▶ _Stored dataset items_
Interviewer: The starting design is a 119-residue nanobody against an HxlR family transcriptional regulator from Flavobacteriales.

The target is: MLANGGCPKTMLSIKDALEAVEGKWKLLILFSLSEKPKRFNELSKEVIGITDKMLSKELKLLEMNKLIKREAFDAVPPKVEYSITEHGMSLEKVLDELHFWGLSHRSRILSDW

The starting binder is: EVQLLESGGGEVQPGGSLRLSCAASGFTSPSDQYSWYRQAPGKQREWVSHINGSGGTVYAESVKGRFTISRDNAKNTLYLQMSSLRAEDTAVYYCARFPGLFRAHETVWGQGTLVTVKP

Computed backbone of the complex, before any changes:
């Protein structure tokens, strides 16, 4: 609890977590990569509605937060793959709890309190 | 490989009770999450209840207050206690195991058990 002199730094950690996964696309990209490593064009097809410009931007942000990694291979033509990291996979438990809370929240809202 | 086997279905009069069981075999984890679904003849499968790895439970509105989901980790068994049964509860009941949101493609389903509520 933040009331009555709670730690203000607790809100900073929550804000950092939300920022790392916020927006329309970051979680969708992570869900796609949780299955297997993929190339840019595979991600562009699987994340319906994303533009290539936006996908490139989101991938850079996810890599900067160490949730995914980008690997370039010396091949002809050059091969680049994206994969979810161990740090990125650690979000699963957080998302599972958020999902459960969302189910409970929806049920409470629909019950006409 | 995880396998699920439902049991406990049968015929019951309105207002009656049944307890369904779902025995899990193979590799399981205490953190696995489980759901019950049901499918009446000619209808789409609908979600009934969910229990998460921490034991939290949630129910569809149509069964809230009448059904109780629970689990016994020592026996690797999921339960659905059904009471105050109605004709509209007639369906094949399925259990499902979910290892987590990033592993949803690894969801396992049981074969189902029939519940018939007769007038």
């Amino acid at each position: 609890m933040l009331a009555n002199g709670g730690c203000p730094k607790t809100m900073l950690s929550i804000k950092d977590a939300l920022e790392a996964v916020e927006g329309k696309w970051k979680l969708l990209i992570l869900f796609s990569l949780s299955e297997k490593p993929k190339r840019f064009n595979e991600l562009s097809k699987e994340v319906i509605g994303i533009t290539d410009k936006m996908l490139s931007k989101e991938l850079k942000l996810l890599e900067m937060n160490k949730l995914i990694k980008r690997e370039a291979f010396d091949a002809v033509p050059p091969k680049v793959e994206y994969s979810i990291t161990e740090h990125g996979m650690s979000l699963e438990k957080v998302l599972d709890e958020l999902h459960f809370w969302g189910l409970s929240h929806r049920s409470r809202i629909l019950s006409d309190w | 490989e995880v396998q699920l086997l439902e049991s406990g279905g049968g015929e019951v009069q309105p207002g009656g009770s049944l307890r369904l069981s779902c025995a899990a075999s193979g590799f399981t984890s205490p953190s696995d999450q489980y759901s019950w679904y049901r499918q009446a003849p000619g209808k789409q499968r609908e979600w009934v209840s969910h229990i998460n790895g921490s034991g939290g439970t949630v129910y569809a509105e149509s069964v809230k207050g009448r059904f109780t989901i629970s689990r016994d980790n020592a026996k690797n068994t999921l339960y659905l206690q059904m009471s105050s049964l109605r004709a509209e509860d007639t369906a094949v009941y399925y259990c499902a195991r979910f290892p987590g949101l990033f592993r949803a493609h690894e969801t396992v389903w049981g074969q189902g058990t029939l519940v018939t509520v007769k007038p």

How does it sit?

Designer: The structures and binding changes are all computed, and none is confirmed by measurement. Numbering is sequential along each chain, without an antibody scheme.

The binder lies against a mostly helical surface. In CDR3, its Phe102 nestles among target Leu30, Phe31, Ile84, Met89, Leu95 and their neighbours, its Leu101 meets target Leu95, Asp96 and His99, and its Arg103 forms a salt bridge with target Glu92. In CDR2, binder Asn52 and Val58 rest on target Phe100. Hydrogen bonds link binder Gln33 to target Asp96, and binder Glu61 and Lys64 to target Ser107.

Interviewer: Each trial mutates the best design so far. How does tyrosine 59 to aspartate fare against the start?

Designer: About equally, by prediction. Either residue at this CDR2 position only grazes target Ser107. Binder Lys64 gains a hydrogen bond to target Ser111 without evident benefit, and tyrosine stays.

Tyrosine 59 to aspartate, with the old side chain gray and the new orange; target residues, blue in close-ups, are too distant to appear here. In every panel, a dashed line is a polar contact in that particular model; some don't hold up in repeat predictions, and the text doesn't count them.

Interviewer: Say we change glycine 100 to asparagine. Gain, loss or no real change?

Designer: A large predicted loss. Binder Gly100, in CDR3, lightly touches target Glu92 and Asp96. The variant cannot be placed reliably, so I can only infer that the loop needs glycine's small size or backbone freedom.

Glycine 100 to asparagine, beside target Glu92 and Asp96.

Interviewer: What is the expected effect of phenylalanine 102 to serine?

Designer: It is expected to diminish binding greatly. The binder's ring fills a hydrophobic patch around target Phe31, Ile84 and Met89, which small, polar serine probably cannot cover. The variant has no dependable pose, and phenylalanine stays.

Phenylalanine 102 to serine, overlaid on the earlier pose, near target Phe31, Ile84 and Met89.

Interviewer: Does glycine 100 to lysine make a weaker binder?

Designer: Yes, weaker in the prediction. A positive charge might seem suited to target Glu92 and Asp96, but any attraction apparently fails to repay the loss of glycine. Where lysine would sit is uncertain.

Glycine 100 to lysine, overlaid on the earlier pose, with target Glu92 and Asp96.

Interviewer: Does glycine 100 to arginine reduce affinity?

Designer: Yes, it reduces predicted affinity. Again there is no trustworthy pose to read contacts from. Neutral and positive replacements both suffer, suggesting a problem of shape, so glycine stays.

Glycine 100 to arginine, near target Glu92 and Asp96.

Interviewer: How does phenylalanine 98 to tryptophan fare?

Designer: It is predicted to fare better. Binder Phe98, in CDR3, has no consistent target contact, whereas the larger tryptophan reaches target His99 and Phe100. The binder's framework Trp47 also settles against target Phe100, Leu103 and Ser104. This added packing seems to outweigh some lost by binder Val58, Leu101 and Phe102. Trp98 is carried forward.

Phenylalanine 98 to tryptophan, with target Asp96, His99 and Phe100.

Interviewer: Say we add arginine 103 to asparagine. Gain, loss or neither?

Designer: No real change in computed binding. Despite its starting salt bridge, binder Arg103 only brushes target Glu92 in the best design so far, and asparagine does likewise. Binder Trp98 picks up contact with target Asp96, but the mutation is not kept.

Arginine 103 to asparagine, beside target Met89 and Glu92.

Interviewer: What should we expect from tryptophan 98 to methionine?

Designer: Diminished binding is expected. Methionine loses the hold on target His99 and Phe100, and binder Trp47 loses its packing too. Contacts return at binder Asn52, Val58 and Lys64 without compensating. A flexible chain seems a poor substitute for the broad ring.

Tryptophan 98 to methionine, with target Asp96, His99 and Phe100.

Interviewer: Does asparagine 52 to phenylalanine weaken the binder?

---

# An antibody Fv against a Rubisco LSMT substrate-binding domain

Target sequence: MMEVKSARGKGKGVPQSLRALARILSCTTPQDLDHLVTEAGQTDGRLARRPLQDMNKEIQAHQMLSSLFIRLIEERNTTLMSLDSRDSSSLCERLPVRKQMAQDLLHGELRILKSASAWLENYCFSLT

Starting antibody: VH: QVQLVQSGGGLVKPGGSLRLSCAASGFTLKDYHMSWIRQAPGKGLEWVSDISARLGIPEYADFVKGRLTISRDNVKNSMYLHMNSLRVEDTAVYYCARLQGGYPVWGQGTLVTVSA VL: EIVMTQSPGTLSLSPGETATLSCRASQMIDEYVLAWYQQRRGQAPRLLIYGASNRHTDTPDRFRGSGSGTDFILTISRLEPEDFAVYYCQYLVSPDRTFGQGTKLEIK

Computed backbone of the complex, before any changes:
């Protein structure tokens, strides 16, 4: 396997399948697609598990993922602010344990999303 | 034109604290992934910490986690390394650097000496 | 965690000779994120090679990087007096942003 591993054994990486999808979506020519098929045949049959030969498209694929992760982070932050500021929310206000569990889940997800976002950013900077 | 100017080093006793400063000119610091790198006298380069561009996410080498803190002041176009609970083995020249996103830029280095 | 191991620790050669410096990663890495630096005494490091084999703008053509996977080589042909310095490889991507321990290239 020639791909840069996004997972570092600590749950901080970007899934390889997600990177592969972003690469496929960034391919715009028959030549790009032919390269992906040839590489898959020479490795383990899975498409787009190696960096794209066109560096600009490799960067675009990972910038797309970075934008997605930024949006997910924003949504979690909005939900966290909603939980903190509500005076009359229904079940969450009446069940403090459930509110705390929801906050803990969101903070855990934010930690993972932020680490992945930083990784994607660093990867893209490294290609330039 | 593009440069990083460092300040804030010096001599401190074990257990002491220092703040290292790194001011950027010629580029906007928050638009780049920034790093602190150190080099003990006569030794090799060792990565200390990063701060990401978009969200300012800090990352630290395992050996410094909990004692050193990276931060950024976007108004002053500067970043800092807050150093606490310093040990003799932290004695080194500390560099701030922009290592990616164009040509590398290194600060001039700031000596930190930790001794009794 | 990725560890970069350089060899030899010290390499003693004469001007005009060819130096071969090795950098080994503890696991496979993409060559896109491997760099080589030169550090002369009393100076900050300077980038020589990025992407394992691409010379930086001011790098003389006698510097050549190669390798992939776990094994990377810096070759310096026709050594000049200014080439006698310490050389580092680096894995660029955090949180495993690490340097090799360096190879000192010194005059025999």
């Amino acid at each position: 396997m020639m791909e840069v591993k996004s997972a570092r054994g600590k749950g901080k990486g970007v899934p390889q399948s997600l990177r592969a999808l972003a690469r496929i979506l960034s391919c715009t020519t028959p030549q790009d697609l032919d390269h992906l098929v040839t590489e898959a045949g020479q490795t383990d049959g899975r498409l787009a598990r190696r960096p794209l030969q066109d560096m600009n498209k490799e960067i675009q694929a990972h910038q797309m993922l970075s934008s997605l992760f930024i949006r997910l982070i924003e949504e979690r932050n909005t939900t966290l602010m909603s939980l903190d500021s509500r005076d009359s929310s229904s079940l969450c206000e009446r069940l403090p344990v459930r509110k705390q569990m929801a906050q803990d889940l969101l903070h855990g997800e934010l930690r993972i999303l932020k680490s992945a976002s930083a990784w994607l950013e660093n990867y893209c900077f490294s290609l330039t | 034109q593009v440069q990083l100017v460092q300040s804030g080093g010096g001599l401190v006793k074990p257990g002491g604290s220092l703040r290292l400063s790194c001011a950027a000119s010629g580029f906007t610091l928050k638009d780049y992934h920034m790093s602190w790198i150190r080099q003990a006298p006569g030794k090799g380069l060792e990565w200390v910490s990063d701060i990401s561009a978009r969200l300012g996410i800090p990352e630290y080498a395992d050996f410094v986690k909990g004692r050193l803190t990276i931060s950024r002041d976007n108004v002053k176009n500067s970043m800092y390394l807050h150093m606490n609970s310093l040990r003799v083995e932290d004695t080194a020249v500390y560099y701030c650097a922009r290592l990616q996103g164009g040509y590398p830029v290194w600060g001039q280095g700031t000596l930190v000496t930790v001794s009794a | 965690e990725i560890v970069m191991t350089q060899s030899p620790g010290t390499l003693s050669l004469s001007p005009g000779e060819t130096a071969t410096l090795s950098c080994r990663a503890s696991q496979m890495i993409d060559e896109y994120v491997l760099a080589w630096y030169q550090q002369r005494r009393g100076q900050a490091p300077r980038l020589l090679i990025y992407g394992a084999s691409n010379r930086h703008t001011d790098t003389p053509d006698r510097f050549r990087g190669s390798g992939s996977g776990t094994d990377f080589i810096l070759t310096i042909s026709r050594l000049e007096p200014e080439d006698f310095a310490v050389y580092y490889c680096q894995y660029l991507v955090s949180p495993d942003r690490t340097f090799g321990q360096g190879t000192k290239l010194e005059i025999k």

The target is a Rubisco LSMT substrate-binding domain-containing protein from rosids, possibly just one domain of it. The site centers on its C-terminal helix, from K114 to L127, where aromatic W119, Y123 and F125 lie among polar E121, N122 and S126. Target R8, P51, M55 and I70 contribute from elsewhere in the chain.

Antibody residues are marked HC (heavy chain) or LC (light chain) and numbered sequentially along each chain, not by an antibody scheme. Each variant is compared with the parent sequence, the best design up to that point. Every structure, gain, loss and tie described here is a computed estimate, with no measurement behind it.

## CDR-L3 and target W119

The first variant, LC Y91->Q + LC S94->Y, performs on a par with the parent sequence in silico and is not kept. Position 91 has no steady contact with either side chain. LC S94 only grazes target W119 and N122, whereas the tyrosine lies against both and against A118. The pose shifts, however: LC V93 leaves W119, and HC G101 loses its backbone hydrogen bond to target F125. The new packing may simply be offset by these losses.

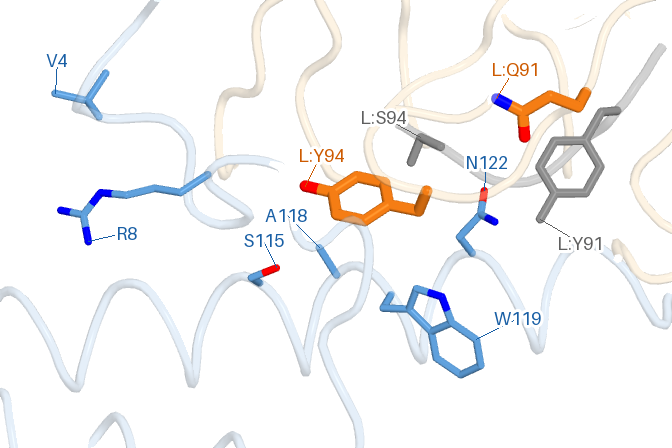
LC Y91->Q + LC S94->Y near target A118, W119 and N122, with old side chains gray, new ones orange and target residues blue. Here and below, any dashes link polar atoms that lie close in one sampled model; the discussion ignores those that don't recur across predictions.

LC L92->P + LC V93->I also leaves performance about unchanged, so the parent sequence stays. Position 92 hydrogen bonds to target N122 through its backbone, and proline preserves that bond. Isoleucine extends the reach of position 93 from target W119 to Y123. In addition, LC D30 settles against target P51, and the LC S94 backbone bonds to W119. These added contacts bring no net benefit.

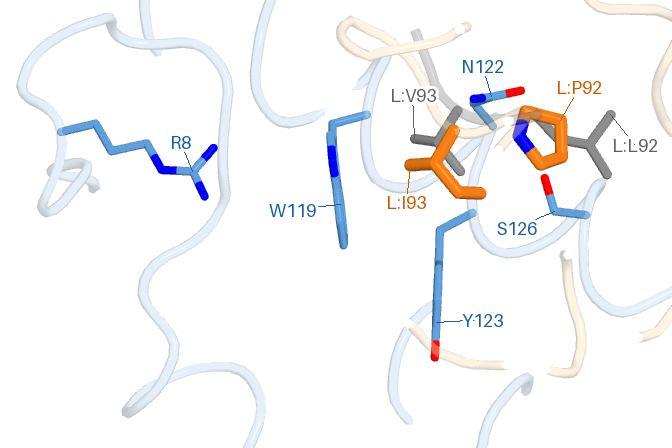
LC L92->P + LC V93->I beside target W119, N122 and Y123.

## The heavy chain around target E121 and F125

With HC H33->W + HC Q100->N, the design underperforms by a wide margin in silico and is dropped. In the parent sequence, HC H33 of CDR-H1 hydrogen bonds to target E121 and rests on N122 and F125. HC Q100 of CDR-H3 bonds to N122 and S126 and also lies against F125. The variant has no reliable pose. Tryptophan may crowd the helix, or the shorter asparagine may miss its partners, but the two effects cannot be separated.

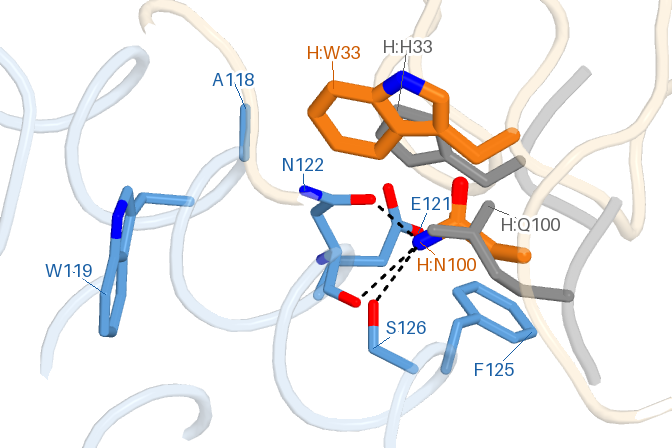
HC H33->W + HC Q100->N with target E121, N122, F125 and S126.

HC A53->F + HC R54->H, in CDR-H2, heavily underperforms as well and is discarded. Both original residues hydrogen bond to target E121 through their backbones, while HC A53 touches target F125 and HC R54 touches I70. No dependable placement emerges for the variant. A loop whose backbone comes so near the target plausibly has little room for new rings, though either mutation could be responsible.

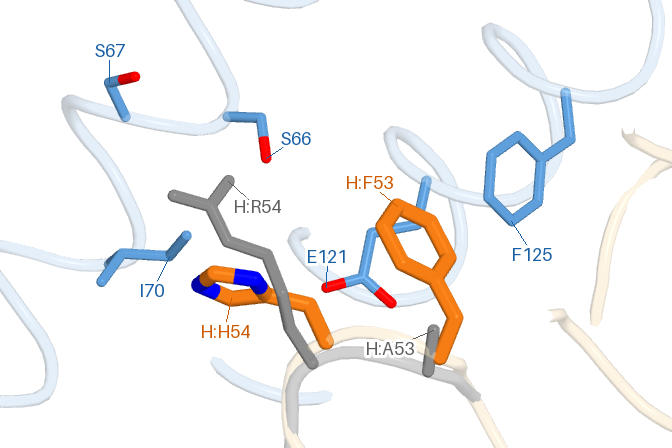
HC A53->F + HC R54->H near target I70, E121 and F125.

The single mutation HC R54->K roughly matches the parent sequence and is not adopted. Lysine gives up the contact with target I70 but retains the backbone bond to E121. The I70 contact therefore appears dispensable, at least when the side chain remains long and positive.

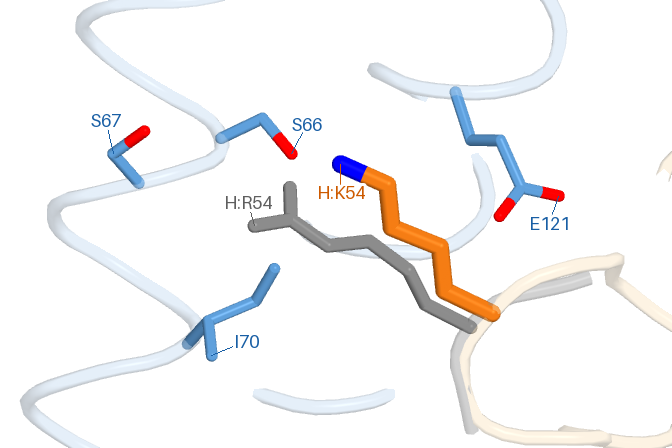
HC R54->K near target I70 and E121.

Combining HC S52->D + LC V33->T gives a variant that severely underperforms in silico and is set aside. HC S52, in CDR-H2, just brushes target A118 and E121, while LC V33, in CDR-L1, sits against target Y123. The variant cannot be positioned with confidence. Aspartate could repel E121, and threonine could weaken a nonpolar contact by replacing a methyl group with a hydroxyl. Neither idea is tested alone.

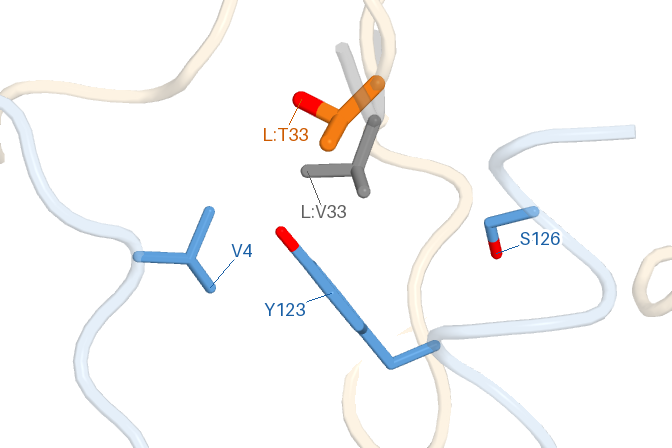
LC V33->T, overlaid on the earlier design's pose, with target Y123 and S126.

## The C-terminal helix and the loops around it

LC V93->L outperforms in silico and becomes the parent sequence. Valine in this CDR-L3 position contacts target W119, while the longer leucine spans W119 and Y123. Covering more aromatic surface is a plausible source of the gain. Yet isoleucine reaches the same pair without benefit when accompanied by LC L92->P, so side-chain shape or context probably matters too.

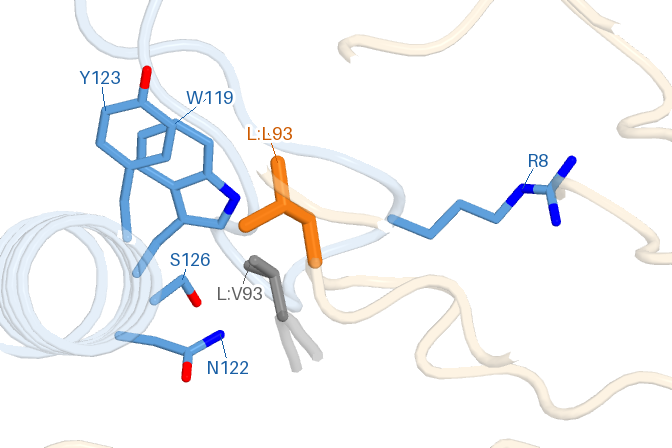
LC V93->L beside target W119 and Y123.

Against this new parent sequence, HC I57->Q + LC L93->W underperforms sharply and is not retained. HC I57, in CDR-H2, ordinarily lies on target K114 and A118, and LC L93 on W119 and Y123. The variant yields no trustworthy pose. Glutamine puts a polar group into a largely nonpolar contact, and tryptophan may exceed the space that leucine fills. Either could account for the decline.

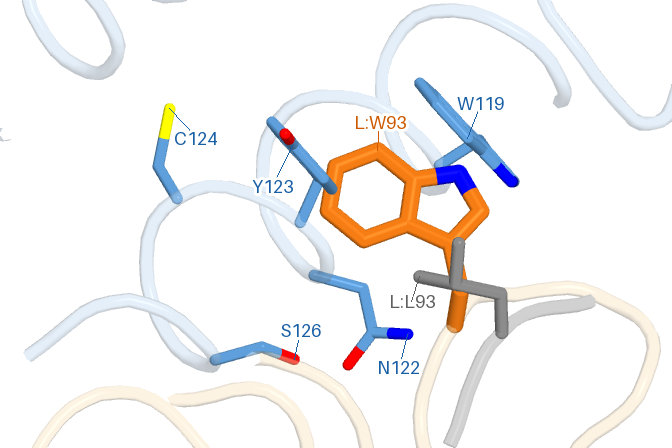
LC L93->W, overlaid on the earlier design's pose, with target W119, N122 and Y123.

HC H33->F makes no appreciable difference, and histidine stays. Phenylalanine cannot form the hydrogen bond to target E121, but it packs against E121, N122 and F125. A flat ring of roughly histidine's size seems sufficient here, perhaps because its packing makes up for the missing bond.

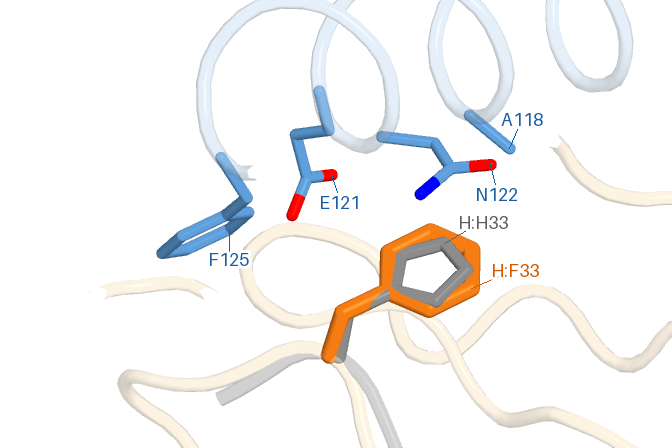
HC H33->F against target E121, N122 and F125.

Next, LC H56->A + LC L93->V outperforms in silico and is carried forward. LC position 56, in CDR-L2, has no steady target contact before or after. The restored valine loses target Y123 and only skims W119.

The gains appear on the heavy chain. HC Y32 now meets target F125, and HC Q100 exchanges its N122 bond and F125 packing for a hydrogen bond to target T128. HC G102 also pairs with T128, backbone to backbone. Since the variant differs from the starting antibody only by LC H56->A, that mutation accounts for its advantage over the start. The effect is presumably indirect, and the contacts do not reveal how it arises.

▶ _WORK REQUEST_
Which lines of the data contain "shape"? Copy them all.

▶ _YOUR RESPONSE_
Designer: Yes, it reduces predicted affinity. Again there is no trustworthy pose to read contacts from. Neutral and positive replacements both suffer, suggesting a problem of shape, so glycine stays.
LC V93->L outperforms in silico and becomes the parent sequence. Valine in this CDR-L3 position contacts target W119, while the longer leucine spans W119 and Y123. Covering more aromatic surface is a plausible source of the gain. Yet isoleucine reaches the same pair without benefit when accompanied by LC L92->P, so side-chain shape or context probably matters too.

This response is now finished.